Non tutta da sottoscrivere l’opinione del Pica, soprattutto per quanto scrive di seguito appresso, serve a cogliere il tono bonario e benevolo della commedia del Capuana nella quale la soluzione della questione tra i due fratelli eredi consiste nel “salto di qualità” della contesa che viene trasferita dai ragionamenti sulla “roba” al piano più elevato del sentimento e della ritrovata concordia ad opera dei due giovani, innamorati e idealisti, che mettono i rispettivi genitori di fronte ad una scelta, inducendoli a soccombere e cedere.

Scritta nel 1912, la commedia “I fratelli Ficicchia” esprime quella drammaturgia “alla quale affiderà gli esiti più maturi sulla riflessione critica, dall’elaborazione del verismo suo superamento con l’approdo ad un sensibilità di tipo novecentesco”.

La messinscena del “Brancati” è stata affidata alla regia di Giuseppe Romani, scene Susanna Messina, costumi Sorelle Rinaldi. Interpreti: Tuccio Musumeci (‘Nzulu Trombetta), Margherita Mignemi (Anna, sua moglie), Margherita Papisca (Saridda, sua figlia), Riccardo Maria Tarci (Japucu Ficicchia), Giovanni Strano (Pippinu, suo figlio), Miko Magistro (Giovanni Ficicchia), Eleonora Sicurella (Lisa, sua figlia), Francesco Fichera (Minicu), Gianmarco Arcadipane (Ispettore forestale), Maria Iuvara (donna Peppa), Enzo Tringale (Medico).

Tutti bravi. Su tutti: Margherita Mignemi modulando sapientemente il suo personaggio, Miko Magistro e Riccardo Maria Tarci sviluppano la storia personale e familiare in scena indossando due maschere molto caratteristiche per temperamento e argomento, Eleonora Sicurella che recita e canta con efficace riultato, Tuccio Musumeci posto a mediare tra prese di posizione e intrecci sentimentali. 
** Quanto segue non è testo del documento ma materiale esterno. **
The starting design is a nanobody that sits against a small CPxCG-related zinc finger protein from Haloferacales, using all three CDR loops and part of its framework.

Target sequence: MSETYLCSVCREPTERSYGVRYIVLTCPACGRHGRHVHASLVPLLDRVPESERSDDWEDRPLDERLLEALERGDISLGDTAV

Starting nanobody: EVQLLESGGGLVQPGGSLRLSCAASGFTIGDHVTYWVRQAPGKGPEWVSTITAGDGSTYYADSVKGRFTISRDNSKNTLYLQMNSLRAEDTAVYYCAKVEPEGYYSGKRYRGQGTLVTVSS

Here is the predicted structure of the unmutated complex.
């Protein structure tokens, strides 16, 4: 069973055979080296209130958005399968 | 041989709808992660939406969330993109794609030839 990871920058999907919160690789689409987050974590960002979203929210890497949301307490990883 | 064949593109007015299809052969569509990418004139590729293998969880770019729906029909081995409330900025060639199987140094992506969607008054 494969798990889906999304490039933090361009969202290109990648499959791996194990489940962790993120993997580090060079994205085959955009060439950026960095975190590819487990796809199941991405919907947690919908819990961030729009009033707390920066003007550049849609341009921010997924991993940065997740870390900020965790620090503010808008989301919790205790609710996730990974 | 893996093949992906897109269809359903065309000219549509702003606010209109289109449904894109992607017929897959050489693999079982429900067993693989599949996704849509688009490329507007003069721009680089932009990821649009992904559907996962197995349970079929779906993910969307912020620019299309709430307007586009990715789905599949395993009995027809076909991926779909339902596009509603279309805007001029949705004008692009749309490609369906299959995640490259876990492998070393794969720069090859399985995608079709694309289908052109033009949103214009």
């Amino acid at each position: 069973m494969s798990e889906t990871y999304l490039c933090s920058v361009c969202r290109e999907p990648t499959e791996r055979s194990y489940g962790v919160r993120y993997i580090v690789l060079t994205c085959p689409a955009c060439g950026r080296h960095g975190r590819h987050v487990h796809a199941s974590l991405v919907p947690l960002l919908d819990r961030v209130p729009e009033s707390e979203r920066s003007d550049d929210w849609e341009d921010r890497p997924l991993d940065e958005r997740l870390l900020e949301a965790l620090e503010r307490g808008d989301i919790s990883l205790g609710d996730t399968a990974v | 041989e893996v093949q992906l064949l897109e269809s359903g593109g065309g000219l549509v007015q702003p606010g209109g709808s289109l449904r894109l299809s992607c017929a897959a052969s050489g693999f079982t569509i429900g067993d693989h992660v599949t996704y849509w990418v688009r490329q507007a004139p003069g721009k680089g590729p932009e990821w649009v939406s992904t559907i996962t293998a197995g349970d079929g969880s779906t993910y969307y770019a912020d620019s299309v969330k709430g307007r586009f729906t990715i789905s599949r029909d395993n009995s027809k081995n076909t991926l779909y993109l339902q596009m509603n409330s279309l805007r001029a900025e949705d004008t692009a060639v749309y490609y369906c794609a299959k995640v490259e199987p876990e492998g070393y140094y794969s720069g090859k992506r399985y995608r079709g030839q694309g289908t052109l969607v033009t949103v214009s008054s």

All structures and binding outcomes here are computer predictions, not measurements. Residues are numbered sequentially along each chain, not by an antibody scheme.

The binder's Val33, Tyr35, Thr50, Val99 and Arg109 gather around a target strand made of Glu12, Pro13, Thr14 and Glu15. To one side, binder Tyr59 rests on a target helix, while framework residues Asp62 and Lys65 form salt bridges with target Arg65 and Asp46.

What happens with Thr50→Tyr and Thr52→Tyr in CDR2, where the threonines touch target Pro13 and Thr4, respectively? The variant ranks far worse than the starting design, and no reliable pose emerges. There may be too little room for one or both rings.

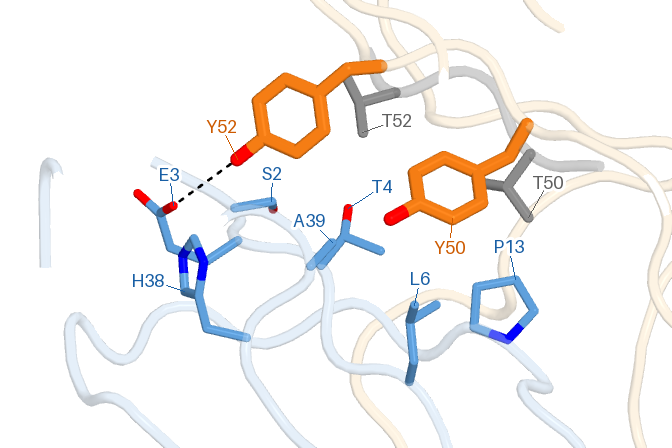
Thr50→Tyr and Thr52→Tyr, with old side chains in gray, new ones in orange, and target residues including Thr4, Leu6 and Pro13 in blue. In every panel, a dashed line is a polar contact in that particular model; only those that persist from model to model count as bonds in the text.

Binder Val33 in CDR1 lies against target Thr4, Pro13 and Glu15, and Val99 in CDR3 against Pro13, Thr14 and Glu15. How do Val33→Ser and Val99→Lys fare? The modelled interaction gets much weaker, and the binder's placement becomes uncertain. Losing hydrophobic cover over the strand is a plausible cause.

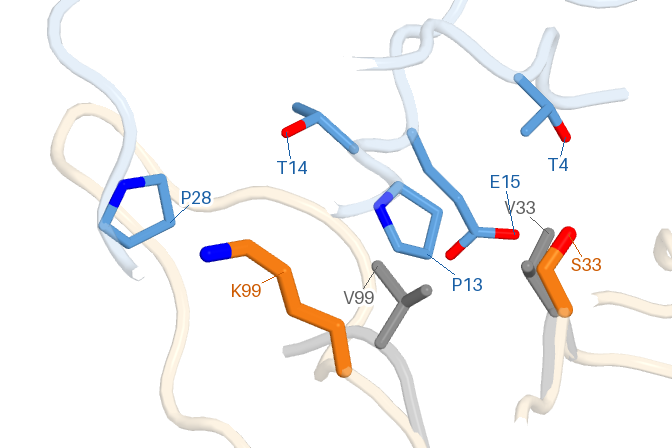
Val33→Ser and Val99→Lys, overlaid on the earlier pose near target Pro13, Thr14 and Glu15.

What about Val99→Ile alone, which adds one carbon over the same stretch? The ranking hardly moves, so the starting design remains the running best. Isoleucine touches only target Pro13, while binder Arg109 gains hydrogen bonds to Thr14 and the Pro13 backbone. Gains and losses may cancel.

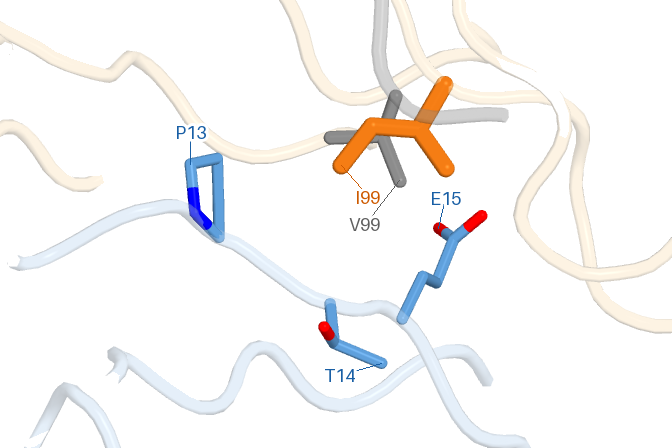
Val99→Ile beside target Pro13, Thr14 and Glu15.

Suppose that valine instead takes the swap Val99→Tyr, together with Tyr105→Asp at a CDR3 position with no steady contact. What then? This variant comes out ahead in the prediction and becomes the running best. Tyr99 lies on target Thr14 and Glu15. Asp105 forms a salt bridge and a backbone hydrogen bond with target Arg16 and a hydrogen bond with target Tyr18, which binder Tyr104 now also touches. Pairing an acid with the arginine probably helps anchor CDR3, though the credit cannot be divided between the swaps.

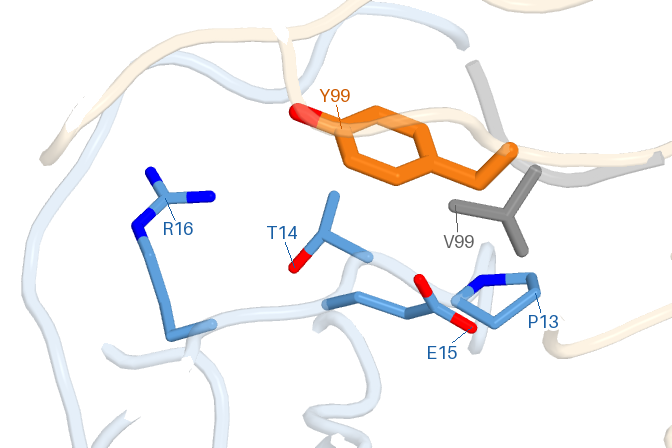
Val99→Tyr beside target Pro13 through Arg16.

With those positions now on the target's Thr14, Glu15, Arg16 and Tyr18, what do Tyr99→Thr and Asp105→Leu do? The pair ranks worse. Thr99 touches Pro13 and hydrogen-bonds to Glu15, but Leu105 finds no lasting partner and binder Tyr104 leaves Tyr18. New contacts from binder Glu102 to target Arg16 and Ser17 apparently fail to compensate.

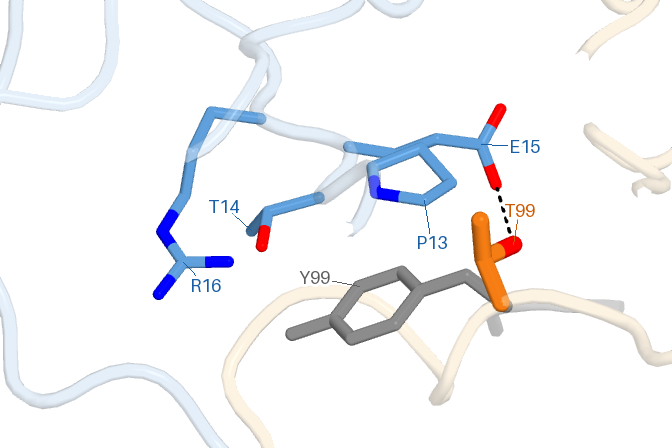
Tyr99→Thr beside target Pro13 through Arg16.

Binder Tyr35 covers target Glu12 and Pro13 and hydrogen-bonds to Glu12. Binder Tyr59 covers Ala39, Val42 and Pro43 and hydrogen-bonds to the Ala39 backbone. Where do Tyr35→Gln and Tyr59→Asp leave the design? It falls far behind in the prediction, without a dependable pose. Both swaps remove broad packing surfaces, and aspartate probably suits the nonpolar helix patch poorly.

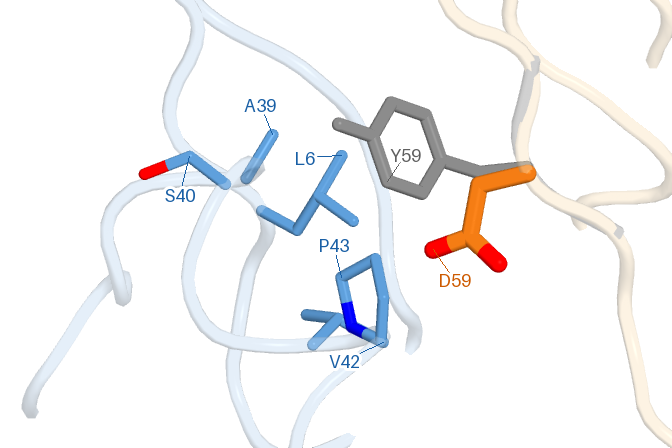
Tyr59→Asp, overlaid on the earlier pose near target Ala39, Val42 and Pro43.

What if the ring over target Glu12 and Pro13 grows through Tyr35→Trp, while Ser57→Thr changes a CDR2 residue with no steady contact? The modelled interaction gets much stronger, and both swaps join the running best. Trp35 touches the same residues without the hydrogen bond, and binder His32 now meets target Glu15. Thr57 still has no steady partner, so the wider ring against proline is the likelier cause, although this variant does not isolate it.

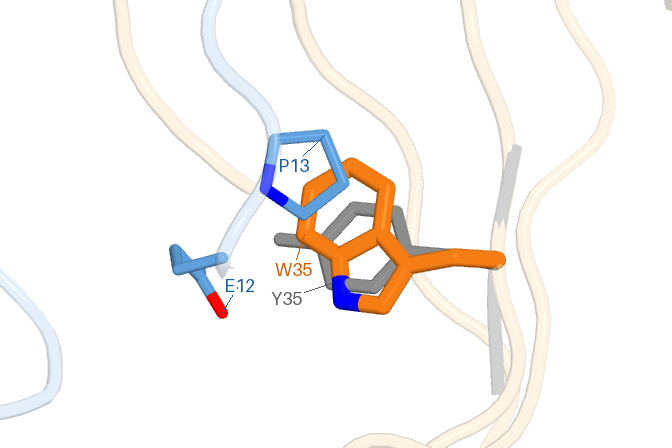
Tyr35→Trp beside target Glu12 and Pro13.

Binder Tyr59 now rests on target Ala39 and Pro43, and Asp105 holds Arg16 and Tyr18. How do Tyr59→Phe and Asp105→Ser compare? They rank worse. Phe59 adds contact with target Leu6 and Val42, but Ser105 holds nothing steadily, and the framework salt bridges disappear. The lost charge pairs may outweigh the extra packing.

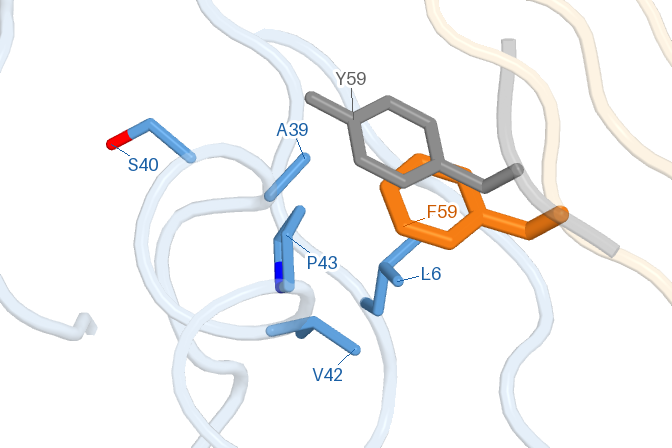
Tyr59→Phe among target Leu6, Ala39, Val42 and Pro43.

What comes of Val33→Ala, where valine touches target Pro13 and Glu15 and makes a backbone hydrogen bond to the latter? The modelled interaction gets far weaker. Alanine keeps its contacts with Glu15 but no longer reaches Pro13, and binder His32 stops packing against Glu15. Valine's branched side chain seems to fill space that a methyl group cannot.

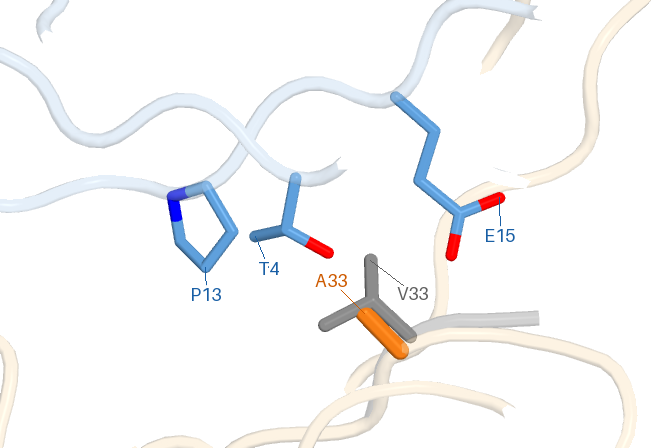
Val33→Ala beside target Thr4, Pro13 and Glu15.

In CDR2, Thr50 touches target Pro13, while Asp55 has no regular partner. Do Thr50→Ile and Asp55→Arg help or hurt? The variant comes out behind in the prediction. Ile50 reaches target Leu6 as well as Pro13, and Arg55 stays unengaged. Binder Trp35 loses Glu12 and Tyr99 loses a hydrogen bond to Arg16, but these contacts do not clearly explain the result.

Accurate e appropriate le sottolineature musicali dei momenti di maggior pathos, elaborate da Matteo Musumeci, talora veri e propri interludi posti favorire i cambi di scena, o atti ad accompagnare il retrostante e sottostante della vicenda, il non detto determinante che muove, evolve e risolve tutto.